BEGIN

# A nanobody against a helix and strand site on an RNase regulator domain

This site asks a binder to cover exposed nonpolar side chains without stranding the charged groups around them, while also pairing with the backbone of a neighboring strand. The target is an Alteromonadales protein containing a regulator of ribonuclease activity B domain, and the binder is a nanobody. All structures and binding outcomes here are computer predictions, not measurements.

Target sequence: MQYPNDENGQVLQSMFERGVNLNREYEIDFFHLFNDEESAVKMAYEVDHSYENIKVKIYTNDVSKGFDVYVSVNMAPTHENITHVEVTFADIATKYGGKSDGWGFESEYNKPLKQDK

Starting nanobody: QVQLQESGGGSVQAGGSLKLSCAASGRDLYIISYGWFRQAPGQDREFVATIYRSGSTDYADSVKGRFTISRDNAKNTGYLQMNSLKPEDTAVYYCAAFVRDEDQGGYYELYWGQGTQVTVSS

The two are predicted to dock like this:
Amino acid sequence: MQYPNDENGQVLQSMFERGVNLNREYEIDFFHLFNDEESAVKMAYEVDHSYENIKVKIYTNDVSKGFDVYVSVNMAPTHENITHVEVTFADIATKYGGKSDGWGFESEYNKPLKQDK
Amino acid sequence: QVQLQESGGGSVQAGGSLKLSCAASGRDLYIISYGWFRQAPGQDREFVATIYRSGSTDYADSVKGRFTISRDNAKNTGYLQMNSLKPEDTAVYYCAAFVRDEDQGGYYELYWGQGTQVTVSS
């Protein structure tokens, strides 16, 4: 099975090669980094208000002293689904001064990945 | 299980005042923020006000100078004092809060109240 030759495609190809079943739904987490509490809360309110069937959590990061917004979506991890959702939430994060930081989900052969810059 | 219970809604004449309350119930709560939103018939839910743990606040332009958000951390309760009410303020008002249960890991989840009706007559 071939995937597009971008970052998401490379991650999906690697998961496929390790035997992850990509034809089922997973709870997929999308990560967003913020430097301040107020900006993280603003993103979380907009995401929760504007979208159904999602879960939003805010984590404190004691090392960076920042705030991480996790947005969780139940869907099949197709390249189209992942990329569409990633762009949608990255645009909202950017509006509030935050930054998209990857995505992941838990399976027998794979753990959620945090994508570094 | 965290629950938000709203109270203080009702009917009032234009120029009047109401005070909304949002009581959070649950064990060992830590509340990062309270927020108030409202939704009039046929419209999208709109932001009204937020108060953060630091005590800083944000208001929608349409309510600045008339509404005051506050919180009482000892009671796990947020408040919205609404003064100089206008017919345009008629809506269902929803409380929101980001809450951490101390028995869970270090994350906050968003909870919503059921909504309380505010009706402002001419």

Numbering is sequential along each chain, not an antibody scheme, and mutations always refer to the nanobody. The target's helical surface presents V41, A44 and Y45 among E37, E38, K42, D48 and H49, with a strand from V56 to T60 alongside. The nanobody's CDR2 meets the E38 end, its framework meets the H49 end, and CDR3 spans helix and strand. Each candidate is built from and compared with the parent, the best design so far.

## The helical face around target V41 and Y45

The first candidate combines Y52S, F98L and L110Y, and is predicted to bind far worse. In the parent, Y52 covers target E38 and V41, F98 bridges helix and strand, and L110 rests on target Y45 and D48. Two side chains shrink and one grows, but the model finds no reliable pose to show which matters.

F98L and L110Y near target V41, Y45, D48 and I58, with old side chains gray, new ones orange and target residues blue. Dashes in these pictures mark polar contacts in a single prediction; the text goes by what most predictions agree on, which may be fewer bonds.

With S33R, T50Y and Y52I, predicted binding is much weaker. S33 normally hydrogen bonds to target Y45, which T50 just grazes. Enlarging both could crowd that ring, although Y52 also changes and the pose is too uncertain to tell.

END

◆ WHAT IS REQUIRED
Each line of the listing is to be printed again, unchanged.

◆ EXERCISE ANSWER
# A nanobody against a helix and strand site on an RNase regulator domain

This site asks a binder to cover exposed nonpolar side chains without stranding the charged groups around them, while also pairing with the backbone of a neighboring strand. The target is an Alteromonadales protein containing a regulator of ribonuclease activity B domain, and the binder is a nanobody. All structures and binding outcomes here are computer predictions, not measurements.

Target sequence: MQYPNDENGQVLQSMFERGVNLNREYEIDFFHLFNDEESAVKMAYEVDHSYENIKVKIYTNDVSKGFDVYVSVNMAPTHENITHVEVTFADIATKYGGKSDGWGFESEYNKPLKQDK

Starting nanobody: QVQLQESGGGSVQAGGSLKLSCAASGRDLYIISYGWFRQAPGQDREFVATIYRSGSTDYADSVKGRFTISRDNAKNTGYLQMNSLKPEDTAVYYCAAFVRDEDQGGYYELYWGQGTQVTVSS

The two are predicted to dock like this:
Amino acid sequence: MQYPNDENGQVLQSMFERGVNLNREYEIDFFHLFNDEESAVKMAYEVDHSYENIKVKIYTNDVSKGFDVYVSVNMAPTHENITHVEVTFADIATKYGGKSDGWGFESEYNKPLKQDK
Amino acid sequence: QVQLQESGGGSVQAGGSLKLSCAASGRDLYIISYGWFRQAPGQDREFVATIYRSGSTDYADSVKGRFTISRDNAKNTGYLQMNSLKPEDTAVYYCAAFVRDEDQGGYYELYWGQGTQVTVSS
């Protein structure tokens, strides 16, 4: 099975090669980094208000002293689904001064990945 | 299980005042923020006000100078004092809060109240 030759495609190809079943739904987490509490809360309110069937959590990061917004979506991890959702939430994060930081989900052969810059 | 219970809604004449309350119930709560939103018939839910743990606040332009958000951390309760009410303020008002249960890991989840009706007559 071939995937597009971008970052998401490379991650999906690697998961496929390790035997992850990509034809089922997973709870997929999308990560967003913020430097301040107020900006993280603003993103979380907009995401929760504007979208159904999602879960939003805010984590404190004691090392960076920042705030991480996790947005969780139940869907099949197709390249189209992942990329569409990633762009949608990255645009909202950017509006509030935050930054998209990857995505992941838990399976027998794979753990959620945090994508570094 | 965290629950938000709203109270203080009702009917009032234009120029009047109401005070909304949002009581959070649950064990060992830590509340990062309270927020108030409202939704009039046929419209999208709109932001009204937020108060953060630091005590800083944000208001929608349409309510600045008339509404005051506050919180009482000892009671796990947020408040919205609404003064100089206008017919345009008629809506269902929803409380929101980001809450951490101390028995869970270090994350906050968003909870919503059921909504309380505010009706402002001419």

Numbering is sequential along each chain, not an antibody scheme, and mutations always refer to the nanobody. The target's helical surface presents V41, A44 and Y45 among E37, E38, K42, D48 and H49, with a strand from V56 to T60 alongside. The nanobody's CDR2 meets the E38 end, its framework meets the H49 end, and CDR3 spans helix and strand. Each candidate is built from and compared with the parent, the best design so far.

## The helical face around target V41 and Y45

The first candidate combines Y52S, F98L and L110Y, and is predicted to bind far worse. In the parent, Y52 covers target E38 and V41, F98 bridges helix and strand, and L110 rests on target Y45 and D48. Two side chains shrink and one grows, but the model finds no reliable pose to show which matters.

F98L and L110Y near target V41, Y45, D48 and I58, with old side chains gray, new ones orange and target residues blue. Dashes in these pictures mark polar contacts in a single prediction; the text goes by what most predictions agree on, which may be fewer bonds.

With S33R, T50Y and Y52I, predicted binding is much weaker. S33 normally hydrogen bonds to target Y45, which T50 just grazes. Enlarging both could crowd that ring, although Y52 also changes and the pose is too uncertain to tell.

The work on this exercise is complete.